A mitochondria-targeting and polarity-sensitive fluorescent probe for cancer diagnosis

Abstract Polarity is a significant microenvironment-related parameter in living systems. It has been reported that the mitochondrial polarity level in cancer cells is remarkably lower than that in normal cells, demonstrating the potential of being a potential marker for the accurate diagnosis of cancers. Hence, in this work, a mitochondria-targeting fluorescent probe (NCT) with polarity-sensitive property was developed for cancer diagnosis based on the distinct mitochondrial polarity difference between cancerous cells and normal cells.
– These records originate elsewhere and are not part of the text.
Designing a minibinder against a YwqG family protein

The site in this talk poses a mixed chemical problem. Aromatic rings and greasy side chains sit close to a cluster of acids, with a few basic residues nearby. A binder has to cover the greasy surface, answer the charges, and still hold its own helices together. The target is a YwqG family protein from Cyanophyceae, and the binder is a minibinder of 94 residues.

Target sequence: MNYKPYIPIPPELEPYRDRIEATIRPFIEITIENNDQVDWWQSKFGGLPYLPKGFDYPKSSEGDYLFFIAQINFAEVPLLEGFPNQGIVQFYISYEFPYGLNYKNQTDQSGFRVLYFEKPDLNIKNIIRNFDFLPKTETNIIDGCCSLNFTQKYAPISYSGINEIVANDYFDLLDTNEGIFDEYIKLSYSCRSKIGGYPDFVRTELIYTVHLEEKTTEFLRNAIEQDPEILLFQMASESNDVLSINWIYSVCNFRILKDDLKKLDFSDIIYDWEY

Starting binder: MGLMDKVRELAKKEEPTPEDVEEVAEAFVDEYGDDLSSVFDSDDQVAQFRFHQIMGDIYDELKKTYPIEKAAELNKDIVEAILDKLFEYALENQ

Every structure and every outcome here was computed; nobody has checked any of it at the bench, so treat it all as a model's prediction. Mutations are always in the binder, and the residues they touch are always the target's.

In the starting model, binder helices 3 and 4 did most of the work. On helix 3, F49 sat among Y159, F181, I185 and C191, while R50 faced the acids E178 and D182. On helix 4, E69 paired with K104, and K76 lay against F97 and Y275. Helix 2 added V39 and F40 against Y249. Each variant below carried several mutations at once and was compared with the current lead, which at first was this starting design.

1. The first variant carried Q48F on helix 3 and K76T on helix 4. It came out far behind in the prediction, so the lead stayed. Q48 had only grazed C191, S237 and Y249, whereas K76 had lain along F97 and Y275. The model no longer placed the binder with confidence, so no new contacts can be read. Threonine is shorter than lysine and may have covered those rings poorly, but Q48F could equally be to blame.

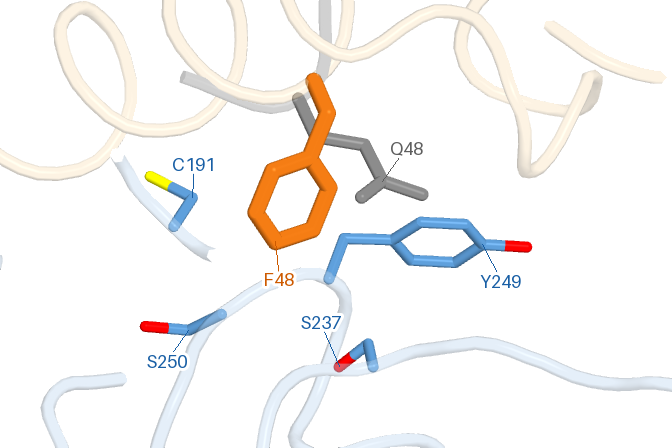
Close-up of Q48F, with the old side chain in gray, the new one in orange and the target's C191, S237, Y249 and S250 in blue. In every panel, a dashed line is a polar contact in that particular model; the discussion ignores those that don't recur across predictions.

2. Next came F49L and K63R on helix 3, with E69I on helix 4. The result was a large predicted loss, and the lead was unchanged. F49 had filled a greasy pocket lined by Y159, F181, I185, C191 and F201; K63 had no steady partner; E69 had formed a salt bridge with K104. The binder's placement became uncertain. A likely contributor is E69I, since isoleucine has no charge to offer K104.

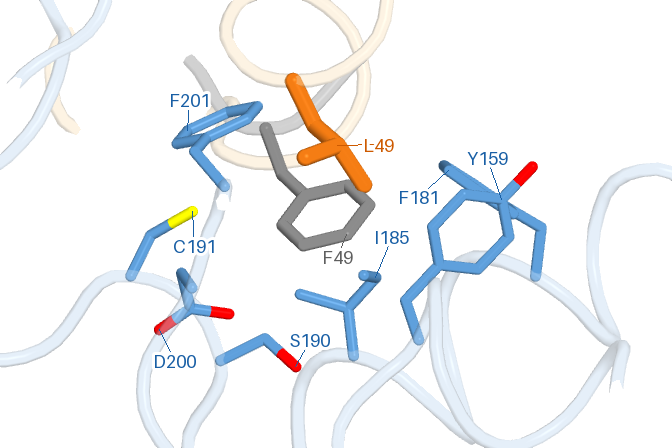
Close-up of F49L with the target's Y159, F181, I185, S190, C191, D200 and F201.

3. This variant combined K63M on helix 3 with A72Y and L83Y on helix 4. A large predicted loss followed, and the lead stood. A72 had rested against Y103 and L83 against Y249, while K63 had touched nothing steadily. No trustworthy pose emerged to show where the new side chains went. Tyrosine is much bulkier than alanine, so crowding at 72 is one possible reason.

For the design of the probe, we rationally combined two common ICT-based fluorophores (naphthalimide and coumarin) via a piperazine linker to endow the probe with more robust polarity-sensitive properties. The spectra results showed that all the fluorescence emission properties (emission intensity, quantum yield and lifetime) of probe were changed with the surrounding polarity, confirming the excellent polarity-sensitive merits of probe in solution. Subsequently, we explored the potential of this polarity-sensitive probe for the diagnosis of cancer. The imaging results demonstrated that NCT could emit strong fluorescence in the cancer cells, tissues and solid tumors (low-polarity environment), while almost no fluorescence was observed in normal cells, tissues and organs (high-polarity environment). In other words, NCT could differentiate cancer cells from normal cells in living systems based on the mitochondrial polarity difference of them. Consequently, we believe that this polarity-sensitive fluorescent probe could not only provide insight into the relationship between mitochondrial polarity and cancer, but also emerged as a potential tool for the diagnosis of tumors.